Chelsie Spencer, attorney for Crown Distributing, stated about the decision, “We are profoundly disappointed in this decision and disheartened by the continued stigma surrounding cannabis. It is telling when the Court insinuates that cannabis is “inherently vicious and harmful.”
Susan Hays, an attorney and candidate running for the role of Texas Agriculture Commissioner in the upcoming election, told Texas Cannabis Collective, “this is what happens when you have state leaders who don’t understand the plant or the cannabis business. Elections have consequences.”
Hays noted that we must get people in office who will advocate for cannabis — and know what they are talking about. And that in addition to the Ag Commissioner, we need a Governor and a Lieutenant Governor who get it when it comes to cannabis.
The court refers to hemp as vicious and harmful twice in the ruling. Later in the ruling, stating that rights to economic liberty and a right to making a living do no reflect the well-established precedent recognizing the limitations. Limitations to common occupations and lawful callings, which exclude an interest in an “inherently harmful and vicious” economic endeavor, or a right that is not vested.

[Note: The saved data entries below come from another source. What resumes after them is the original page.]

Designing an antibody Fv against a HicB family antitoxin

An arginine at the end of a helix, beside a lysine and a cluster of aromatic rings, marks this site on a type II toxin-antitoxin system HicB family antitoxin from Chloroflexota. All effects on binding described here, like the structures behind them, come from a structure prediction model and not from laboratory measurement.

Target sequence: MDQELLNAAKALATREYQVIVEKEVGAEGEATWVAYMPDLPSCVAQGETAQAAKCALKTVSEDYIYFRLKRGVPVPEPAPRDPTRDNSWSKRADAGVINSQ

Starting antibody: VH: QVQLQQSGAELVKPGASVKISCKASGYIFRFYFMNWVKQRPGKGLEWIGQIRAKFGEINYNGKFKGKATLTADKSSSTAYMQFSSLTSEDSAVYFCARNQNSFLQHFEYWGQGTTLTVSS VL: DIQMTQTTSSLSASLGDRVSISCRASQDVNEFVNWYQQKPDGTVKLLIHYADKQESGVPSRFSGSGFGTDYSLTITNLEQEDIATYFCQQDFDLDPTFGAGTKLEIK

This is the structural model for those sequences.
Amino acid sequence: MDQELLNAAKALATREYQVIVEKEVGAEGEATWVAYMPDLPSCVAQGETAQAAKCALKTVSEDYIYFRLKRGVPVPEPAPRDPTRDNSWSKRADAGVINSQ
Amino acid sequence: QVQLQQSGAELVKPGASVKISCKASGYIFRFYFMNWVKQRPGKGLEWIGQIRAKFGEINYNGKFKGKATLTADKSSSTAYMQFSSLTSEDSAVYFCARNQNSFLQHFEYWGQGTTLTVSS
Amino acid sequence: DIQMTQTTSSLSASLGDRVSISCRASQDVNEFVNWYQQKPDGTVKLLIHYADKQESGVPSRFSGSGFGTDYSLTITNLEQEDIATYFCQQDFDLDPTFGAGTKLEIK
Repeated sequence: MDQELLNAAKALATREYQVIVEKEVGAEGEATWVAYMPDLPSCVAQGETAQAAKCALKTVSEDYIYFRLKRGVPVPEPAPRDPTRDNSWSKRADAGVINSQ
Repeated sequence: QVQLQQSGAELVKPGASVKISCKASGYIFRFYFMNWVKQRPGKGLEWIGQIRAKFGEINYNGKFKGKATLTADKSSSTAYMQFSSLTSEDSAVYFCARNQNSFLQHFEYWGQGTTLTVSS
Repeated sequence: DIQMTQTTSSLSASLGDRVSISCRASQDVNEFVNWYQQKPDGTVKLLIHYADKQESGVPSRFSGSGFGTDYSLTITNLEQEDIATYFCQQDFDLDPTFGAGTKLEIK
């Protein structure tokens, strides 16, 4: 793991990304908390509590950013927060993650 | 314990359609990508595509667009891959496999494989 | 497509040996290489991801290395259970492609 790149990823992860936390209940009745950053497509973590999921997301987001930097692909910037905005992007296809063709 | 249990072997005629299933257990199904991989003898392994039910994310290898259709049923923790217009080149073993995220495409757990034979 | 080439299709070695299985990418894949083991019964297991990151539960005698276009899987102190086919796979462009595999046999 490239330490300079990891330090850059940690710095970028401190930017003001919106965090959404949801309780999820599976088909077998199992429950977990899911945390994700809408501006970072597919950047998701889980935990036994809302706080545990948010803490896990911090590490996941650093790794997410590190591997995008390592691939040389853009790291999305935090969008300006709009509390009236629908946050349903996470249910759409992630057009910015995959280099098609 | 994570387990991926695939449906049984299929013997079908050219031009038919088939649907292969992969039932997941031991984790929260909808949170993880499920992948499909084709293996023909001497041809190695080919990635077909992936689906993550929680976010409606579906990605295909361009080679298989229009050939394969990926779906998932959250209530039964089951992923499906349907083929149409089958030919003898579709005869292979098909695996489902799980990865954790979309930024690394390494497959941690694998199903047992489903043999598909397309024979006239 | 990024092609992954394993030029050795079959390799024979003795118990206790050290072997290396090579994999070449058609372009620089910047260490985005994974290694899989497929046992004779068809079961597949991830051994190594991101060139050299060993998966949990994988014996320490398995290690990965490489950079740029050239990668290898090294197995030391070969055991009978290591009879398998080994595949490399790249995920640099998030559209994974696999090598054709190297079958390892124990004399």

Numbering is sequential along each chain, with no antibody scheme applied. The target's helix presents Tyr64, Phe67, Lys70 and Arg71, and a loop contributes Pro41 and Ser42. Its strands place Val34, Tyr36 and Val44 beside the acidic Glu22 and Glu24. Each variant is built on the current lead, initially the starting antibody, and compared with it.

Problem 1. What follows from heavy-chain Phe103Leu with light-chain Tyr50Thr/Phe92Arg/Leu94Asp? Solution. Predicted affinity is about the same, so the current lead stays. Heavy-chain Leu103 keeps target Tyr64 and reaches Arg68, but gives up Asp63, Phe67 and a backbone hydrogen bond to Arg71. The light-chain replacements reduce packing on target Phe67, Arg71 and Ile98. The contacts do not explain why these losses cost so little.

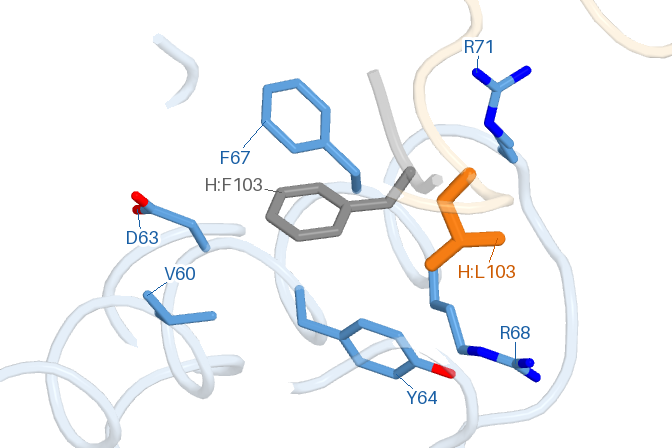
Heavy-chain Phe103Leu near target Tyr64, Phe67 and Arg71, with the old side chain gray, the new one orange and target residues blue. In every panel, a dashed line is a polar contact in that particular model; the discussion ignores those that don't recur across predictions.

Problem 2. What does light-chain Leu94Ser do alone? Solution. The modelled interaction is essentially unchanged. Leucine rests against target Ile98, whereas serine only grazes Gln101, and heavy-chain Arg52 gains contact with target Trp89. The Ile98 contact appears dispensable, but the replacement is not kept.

“For due-process and due-course purposes, such an interest is properly characterized as a form of “property” interest. But to be constitutionally protected, a property interest must be “vested.” When an interest “is predicated upon the anticipated continuance” of an existing law and is “subordinate to” the legislature’s right to change the law and “abolish” the interest, the interest is not vested,” the court states in the opinion
The court really doe not directly address the concerns of the irrational basis that is not rooted in any governmental interest. If anything once could state that the court did a sort of dance around the issue. Part of the opinion also states that possession and use of hemp products along the manufacture of similar products doesn’t boost the argument hemp companies made. That the companies desire to make a smokable hemp product, despite the material do so becoming legal, does not transform said desire into a constitutionally protected interest.
The court has basically take the stance that if the government has been able to keep a business’ operations from being a legal operation, no matter how long it was allowed to be a legal operation, that the state legislature has the power to make an operation illegal again. And can do so regardless of how irrational the basis for the rule may appear.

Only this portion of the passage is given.